Jay Evans
Replacement Queens, A True Cinderella Story
Honey bee colonies and beekeepers alike can’t afford to take queen rearing lightly. During supercedure events, swarm preparation, or emergency queen replacement, nurse bees must reach a quick consensus on which female larvae will receive royal care. Two recent articles from leading bee scientists offer contrasting views for how that choice is made. Ramesh Sagili and colleagues suggest that nurse bees make an economic choice, by tending to invest in well-fed young larvae as their future queens. Presumably, young female larvae that are large for their age will develop into more robust queens. Sagili and colleagues starved clusters of first-instar female larvae for four hours by blocking out nurse bees with a mesh screen. They then placed combs containing these clusters, alongside clusters of larvae that had been fed normally, into colonies that were ready to raise a replacement queen. Food-deprived larvae, while still viable, were far less likely to be picked as replacement queens. Interestingly, the discrimination against skinnier larvae was not observed when starved and normal larvae were placed into queen cups, suggesting that the stimulus of these cups outweighed any cues nurses might use to pick the most queen-worthy larvae. As further evidence that nurse bees can smell starvation, or that starving larvae tend to beg more for food (or both), larvae that had been deprived of food were fed more often and for longer periods. Thus, nurse bees did their best to get these larvae caught up in terms of worker development, despite tending to pass them over as future queens. Their work is described in “Honey bees consider larval nutritional status rather than genetic relatedness when selecting larvae for emergency queen rearing”, Scientific Reports 8:7679, https://www.nature.com/articles/s41598-018-25976-7, 2018.
This and other experiments suggest that physical cues and/or chance are the main forces driving which larvae are chosen for the queen route, but this need not be the case. Much thought and work have gone into testing whether there might be a birthright for royalty. This could come in two ways. First, since queen bees mate prolifically, most females in the nest are only half-sisters. If a nurse bee had the power to choose a full sister as the next queen, this nepotistic act would benefit her greatly (especially since the dads of full or ‘super’-sisters are haploid and hence give an exact version of themselves to all of their daughters, a tale for another day). As appealing as nepotism seems, it is not a frequent occurrence in bee colonies, arguably because a nepotistic trait would lead to poor queen regulation over time, if not outright battle. There is another way for a genetic bias to present itself. Perhaps there are blue-blooded lineages of honey bees whose members inevitably aim for a royal seat. This, too, can lead to an unstable state, where successful royalty begets more royalty until the ratio of queen-destined larvae gets out of whack, at its extreme leading to dozens of feuding royals and not a lot of stinging or foraging. Still, when this trait is rare there is an opportunity for such royalty genes to hang around.
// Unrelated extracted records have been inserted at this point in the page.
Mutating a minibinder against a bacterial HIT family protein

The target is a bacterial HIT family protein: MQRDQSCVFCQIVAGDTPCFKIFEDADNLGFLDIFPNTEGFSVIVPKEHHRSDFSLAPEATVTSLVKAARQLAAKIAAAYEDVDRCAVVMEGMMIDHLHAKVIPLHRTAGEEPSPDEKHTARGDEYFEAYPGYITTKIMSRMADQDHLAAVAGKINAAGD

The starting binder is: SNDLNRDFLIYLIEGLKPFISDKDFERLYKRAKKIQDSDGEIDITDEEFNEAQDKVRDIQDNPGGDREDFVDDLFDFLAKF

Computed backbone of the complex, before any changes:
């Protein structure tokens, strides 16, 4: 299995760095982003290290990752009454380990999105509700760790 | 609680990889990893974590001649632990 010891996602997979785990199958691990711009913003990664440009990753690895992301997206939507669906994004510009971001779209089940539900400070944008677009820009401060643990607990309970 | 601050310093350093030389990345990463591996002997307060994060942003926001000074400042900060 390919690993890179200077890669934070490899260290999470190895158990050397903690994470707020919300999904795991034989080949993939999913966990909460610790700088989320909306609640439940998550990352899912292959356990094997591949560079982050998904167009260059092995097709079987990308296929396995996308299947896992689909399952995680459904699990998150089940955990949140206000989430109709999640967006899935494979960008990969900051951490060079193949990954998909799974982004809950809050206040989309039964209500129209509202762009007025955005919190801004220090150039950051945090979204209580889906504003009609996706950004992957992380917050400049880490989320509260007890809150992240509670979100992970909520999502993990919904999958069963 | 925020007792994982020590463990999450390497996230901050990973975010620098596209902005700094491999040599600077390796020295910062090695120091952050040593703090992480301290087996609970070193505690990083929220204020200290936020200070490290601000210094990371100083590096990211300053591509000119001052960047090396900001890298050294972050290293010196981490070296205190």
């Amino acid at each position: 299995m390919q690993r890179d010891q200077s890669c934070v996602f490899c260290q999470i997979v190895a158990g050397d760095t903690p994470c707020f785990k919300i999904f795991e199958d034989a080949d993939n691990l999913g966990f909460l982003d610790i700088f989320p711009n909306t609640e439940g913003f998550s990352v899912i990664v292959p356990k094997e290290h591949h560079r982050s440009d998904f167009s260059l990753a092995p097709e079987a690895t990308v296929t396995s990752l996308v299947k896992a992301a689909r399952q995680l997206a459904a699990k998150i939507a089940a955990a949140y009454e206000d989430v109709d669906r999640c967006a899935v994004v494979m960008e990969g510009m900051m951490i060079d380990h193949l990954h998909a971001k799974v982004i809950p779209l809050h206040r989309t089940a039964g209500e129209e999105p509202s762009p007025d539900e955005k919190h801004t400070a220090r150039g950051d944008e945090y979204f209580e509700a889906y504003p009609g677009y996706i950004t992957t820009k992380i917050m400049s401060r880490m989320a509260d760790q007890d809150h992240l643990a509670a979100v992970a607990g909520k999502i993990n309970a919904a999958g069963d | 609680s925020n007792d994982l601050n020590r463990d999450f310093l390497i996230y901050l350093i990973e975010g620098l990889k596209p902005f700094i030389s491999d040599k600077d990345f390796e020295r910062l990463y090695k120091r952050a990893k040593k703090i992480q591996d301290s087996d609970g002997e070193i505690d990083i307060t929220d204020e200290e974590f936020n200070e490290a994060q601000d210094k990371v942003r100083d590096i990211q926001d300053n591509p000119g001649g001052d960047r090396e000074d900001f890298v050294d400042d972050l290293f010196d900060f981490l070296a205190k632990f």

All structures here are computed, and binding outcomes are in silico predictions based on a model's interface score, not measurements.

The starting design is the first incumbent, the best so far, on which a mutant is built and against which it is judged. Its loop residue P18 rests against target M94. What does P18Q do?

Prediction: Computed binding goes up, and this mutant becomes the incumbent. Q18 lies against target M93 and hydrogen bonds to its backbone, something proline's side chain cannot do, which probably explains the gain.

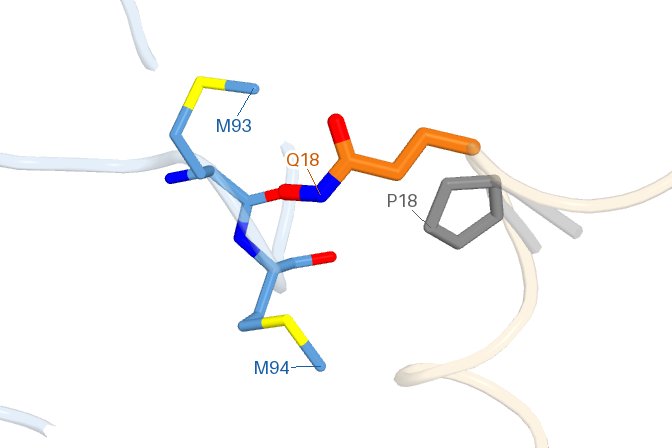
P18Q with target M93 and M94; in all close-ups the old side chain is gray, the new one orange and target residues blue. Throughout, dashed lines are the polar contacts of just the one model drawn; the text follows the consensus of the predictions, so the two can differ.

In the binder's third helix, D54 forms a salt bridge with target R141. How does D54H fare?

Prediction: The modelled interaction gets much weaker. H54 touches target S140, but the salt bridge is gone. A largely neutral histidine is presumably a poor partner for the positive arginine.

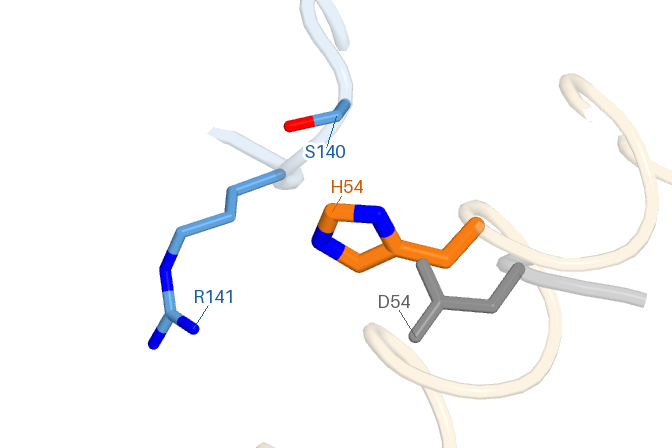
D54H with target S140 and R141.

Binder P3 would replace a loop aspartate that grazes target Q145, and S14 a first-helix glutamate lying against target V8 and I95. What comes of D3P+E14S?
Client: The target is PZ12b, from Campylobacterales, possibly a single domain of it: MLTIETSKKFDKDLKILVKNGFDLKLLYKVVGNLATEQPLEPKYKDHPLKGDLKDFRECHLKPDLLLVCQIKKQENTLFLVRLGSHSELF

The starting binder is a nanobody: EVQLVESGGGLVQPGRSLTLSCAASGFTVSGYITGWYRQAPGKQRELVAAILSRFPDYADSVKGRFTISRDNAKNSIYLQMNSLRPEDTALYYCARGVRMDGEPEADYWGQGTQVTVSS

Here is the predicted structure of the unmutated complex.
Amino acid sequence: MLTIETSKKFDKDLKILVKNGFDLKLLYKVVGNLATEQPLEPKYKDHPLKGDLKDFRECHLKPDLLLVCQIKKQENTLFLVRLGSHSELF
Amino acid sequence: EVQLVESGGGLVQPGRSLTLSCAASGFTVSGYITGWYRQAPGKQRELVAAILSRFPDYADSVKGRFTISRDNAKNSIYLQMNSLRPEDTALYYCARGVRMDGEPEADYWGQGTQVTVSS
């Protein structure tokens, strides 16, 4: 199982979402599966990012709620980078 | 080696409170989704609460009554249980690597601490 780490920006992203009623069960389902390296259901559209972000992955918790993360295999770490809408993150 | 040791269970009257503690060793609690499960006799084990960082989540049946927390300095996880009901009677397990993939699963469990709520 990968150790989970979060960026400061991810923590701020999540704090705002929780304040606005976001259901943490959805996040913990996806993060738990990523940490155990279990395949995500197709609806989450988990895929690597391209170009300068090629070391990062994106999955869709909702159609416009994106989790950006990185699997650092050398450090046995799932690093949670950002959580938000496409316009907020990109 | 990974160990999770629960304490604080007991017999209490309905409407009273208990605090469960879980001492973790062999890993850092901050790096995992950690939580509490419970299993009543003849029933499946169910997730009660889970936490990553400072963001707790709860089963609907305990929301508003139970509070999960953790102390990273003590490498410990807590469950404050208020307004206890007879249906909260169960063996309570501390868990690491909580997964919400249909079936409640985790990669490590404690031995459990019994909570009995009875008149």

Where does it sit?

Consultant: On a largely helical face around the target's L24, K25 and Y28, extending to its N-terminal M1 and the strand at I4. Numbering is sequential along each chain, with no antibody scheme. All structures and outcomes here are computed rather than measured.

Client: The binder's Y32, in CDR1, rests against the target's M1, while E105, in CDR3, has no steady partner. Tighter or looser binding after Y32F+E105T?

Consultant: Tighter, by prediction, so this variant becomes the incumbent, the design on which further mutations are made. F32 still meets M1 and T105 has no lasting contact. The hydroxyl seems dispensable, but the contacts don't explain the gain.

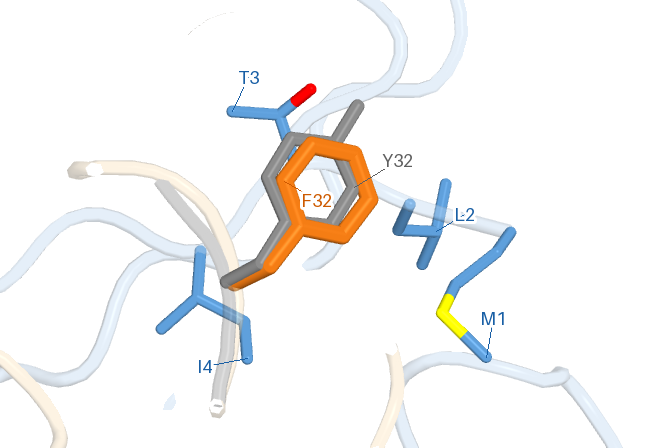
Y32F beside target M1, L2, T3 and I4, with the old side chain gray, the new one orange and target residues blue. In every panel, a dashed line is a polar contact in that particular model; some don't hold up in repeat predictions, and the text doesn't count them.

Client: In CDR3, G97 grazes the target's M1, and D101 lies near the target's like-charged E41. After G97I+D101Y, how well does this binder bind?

James Withrow and David Tarpy present strong evidence for ‘royalty’ lineages in honey bees. Using a form of DNA fingerprinting, they show a tendency for some lineages to be over-represented as queens (“Cryptic ‘royal’ subfamilies in honey bee (Apis mellifera) colonies” PLoSONE 13(7):e0199124, https://doi.org/10.1371/journal.pone.0199124, 2018). Chosen royals are extremely rare, and in fact the authors propose that queen bees are even more promiscuous than currently thought, and some of the most rare lineages (patrilines) show this royal bias. So how does this trait arise and why don’t royal lineages predominate? Mechanistically, royal-leaning larvae must attract special attention from nurse bees, perhaps like the starved larvae above, but without going through starvation. Since nepotism is not involved, these ‘feed-me-well’ cues must be perceived by average nurse bees. The authors argue that the other forms of queen replacement, namely supercedure and pre-swarming, slow the rise of royal lines. Here, queen-destined larvae are laid in preformed queen cells and it seems implausible that a queen aspirant could determine her own birth order in such a way as to land in a queen cell.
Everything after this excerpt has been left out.